The Kansas attorney has also defended legislation in Pennsylvania and Texas that would revoke operating licenses for businesses who hired illegal immigrants and landlords who rented to them. He successfully sued the state of California to block a legislative provision that allowed illegal immigrants to pay in-state college tuition rates. And he's preparing to open up yet another front in the immigration fight in San Francisco, representing a woman whose husband and sons were allegedly killed by an illegal immigrant—and who is suing the city for designating itself as a "sanctuary" that discourages immigration crackdowns.

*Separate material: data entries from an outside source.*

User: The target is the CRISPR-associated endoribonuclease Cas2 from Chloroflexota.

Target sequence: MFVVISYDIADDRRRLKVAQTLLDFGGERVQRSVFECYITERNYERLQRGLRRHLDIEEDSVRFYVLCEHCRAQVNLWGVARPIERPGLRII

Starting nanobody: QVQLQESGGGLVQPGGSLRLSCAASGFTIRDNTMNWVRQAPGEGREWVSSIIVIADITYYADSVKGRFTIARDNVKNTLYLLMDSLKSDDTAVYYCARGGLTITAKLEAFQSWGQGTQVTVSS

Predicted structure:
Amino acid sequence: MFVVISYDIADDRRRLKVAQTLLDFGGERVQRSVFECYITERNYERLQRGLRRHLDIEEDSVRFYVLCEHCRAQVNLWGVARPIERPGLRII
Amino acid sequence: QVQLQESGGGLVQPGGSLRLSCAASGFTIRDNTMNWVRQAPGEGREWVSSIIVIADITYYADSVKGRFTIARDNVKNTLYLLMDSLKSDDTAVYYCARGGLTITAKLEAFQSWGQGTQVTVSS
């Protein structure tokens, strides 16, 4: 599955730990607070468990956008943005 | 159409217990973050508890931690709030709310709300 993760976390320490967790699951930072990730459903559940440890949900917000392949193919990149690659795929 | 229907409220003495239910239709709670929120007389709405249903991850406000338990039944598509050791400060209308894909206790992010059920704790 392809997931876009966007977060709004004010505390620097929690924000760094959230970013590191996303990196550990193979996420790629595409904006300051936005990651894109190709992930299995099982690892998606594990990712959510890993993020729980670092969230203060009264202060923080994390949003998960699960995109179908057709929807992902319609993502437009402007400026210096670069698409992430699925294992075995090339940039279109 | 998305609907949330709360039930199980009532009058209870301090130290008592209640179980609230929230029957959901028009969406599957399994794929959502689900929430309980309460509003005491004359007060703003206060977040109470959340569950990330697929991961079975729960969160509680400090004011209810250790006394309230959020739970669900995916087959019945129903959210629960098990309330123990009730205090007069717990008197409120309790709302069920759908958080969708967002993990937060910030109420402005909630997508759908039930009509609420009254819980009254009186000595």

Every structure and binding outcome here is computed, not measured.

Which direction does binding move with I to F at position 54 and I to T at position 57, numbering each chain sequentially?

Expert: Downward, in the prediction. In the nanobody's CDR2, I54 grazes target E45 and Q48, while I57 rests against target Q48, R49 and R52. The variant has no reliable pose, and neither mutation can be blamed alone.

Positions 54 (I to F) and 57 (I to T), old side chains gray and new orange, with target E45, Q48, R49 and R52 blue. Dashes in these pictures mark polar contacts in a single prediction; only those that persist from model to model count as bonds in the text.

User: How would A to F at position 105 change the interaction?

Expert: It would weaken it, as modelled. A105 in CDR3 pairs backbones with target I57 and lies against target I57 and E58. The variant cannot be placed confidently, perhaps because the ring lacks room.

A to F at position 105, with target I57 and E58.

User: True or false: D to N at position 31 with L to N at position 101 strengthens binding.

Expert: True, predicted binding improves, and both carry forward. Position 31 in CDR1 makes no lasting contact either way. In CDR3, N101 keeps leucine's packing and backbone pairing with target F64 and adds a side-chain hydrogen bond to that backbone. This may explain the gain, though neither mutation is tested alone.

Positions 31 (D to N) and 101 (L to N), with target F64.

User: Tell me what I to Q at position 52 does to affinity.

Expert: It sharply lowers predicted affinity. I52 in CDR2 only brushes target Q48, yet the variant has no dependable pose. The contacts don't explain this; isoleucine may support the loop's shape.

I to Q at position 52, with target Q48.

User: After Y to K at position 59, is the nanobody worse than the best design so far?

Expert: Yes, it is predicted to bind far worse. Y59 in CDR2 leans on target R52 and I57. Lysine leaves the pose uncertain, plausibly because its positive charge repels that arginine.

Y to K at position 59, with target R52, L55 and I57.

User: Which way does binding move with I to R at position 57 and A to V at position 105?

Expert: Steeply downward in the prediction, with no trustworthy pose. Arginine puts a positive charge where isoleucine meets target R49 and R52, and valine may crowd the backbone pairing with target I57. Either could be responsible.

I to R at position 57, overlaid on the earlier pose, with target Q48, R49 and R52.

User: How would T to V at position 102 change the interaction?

Liberal immigration advocates say that Kobach has worked hard to develop laws that can withstand court challenges. "[The Arizona] law was very carefully crafted to track many provisions in federal law—it creates a plausible case for proponents to say we're not doing anything new," says Mary Giovagnoli, executive director of the Immigration Policy Center. "It's a disingenuous argument, to say if it's illegal in the federal law, it's OK when it's illegal in state law…but it's very clever lawyering."
For his part, Kobach says he's simply learned from his regular adversaries, such as the ACLU and Mexican American Legal Defense and Education Fund. "They take the courts very seriously and recognize that the legal battles in the courtroom are every bit as important in political battles in Congress and in the state legislature," he says.
The Arizona immigration law has opened up a split between leading Republicans who've supported the law and those who've vehemently denounced it, including Jeb Bush, Karl Rove, and Texas Gov. Rick Perry. Yet Kobach denies that the issue could divide the GOP. "I don't think the Arizona will end up causing any kind of rift in the Republican Party," says Kobach. "Many of those Republicans who criticized the law right at the outset—they obviously hadn't had a chance to read it…I don't expect they'll continue to oppose it."
On the phone, on radio, and on television, Kobach strikes a measured tone. He talks about immigration in legalistic language, eschewing fear-mongering rhetoric. But he's attracted accolades from national conservatives who routinely inflame the right-wing base. "We need a Kris Kobach in every state in the country," Michelle Malkin has declared. "No one in this country has done more to stop illegal immigration than Kris Kobach," former Rep. Tom Tancredo has said. And Kobach is making use of the issue in the GOP primary for the Kansas secretary of state race: He's charged that illegal immigrants are helping to fuel rampant voter fraud.
Kobach's opponents have pointed to these endorsements as evidence that he's an extremist on immigration. But so far, the criticisms haven't dented his growing national profile. Though the immigration fight may ultimately wound the GOP, Kobach, for now, remains ascendant.